On 11.02.2005, while the Respondent was driving a truck he met with an accident and sustained injuries.He was admitted to Hospital in Cuttack where the left leg of the Respondent was amputated.He spent Rs.1.25 lakh on his treatment and claimed insurance under the Janta Personal Accident Insurance Policy.There is no dispute that the Policy of Rs.4 lakh was issued by the Petitioner.The Petitioner did not pay the claim.However, before the State Commission, the Petitioner admitted that the Insurance Company was liable to pay Rs.2 lakh to the Respondent under the Policy, i.e., 50% of the sum assured.

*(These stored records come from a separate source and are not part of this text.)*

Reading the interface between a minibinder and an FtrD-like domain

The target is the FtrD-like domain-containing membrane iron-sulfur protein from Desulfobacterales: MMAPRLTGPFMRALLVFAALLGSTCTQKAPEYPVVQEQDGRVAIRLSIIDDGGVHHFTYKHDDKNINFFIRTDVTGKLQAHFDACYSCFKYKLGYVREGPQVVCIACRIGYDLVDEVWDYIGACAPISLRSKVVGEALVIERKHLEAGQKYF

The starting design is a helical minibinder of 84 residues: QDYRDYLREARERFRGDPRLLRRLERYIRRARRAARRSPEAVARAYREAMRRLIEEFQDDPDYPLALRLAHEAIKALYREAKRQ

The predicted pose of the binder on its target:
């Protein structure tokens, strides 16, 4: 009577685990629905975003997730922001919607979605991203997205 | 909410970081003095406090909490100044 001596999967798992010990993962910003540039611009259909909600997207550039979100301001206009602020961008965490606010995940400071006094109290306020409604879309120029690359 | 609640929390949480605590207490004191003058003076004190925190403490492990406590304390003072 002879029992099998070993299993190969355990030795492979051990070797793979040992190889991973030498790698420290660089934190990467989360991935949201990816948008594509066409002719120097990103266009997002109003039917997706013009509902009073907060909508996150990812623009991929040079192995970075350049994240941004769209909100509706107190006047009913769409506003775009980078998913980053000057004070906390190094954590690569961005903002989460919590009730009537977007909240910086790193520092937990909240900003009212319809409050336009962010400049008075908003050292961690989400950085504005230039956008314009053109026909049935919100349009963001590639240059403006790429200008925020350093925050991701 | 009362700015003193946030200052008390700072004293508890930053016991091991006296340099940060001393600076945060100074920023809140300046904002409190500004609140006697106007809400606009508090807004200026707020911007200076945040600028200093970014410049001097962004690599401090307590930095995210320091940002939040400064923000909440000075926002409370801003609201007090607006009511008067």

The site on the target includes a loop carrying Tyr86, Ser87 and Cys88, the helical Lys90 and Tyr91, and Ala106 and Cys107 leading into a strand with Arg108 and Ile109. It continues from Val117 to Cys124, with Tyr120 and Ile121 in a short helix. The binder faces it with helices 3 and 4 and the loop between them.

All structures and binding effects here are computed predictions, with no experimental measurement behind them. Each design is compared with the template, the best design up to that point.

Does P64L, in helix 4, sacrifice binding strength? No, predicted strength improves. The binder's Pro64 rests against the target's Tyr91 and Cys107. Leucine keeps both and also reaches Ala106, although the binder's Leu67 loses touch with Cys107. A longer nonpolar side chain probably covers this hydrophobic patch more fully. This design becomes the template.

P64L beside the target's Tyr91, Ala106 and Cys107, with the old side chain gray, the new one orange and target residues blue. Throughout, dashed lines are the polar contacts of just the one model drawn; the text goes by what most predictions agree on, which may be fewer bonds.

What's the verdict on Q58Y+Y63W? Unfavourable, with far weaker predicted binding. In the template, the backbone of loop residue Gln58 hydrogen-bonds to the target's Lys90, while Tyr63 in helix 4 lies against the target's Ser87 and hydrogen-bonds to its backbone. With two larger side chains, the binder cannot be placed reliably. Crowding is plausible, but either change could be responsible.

The certificate issued by the CMO, Government Hospital, Rourkela shows that it is a case of mid-thigh amputation of left leg.On account of the amputation of the left leg, the Petitioner was rendered unfit for the work of driving which was his main occupation and source of livelihood before the accident.Amputation of his left leg rendered him unfit for the work of a driver, which he was performing at the time of accident resulting in the said disablement.He lost 100% of his earning capacity as a lorry driver.The ratio of the judgment of Apex Court in "Pratap Narain Singh Deo vs. Srinivas Sabata & Anr. [AIR 1976 SC 222]" as well as "S. Suresh vs. Oriental Insurance Co. Ltd. & Anr. [Civil Appeal 7641 of 2009]" is squarely applicable to the facts of this case.
 
In view of the above, the present Revision Petition is dismissed and orders passed by the State Commission as well as the District Forum are confirmed.